**Task**
In the records below, some lines hold the word "against". Copy each of those lines.

**Input data**
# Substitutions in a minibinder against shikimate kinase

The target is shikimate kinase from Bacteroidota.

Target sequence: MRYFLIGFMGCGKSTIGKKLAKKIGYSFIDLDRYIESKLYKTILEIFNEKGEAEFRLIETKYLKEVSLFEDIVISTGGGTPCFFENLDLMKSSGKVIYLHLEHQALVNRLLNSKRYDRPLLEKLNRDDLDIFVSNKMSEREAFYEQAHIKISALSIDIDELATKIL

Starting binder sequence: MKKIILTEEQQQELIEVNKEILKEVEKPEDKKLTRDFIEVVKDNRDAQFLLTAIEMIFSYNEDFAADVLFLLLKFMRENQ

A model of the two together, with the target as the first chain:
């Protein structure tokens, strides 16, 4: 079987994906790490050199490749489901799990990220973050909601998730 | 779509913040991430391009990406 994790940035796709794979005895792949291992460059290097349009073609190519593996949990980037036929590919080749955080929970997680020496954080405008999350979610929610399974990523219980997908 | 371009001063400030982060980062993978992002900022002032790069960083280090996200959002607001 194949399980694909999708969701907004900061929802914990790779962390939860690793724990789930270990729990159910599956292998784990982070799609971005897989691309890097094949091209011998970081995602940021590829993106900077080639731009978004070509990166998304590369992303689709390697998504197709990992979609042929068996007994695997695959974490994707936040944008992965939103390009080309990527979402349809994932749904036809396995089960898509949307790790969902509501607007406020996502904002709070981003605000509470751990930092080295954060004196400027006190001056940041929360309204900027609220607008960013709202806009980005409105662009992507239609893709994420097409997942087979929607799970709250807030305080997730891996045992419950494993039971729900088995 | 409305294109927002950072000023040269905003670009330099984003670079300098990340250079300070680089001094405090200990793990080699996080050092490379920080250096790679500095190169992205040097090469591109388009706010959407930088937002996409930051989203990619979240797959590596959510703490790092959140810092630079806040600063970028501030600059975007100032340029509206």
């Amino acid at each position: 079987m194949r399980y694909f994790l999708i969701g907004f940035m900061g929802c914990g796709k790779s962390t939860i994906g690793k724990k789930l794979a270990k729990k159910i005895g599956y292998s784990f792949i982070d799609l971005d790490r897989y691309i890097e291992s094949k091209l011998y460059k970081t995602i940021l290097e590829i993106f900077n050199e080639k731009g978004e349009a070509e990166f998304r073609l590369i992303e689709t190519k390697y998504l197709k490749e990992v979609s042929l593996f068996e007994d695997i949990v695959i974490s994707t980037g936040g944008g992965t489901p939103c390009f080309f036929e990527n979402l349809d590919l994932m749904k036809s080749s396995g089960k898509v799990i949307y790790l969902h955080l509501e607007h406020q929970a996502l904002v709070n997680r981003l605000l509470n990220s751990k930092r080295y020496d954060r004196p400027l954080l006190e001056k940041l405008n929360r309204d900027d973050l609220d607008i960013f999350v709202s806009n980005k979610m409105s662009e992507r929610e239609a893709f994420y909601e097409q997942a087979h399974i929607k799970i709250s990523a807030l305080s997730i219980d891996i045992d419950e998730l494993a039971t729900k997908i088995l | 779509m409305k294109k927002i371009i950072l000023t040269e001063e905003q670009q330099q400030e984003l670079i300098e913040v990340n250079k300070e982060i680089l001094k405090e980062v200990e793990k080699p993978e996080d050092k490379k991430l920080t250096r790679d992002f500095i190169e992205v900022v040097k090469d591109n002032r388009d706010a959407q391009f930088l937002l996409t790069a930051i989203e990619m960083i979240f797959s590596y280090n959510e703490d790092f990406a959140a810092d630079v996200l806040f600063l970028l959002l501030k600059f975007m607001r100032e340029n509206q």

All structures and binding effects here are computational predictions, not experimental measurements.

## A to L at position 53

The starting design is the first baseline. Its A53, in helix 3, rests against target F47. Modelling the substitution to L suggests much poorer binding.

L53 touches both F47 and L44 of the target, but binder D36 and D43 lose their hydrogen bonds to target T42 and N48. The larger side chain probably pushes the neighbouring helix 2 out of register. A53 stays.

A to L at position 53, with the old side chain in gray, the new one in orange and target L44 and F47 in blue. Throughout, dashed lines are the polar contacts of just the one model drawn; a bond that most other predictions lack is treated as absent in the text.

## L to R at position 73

**Task output**
# Substitutions in a minibinder against shikimate kinase
The starting design is the first baseline. Its A53, in helix 3, rests against target F47. Modelling the substitution to L suggests much poorer binding.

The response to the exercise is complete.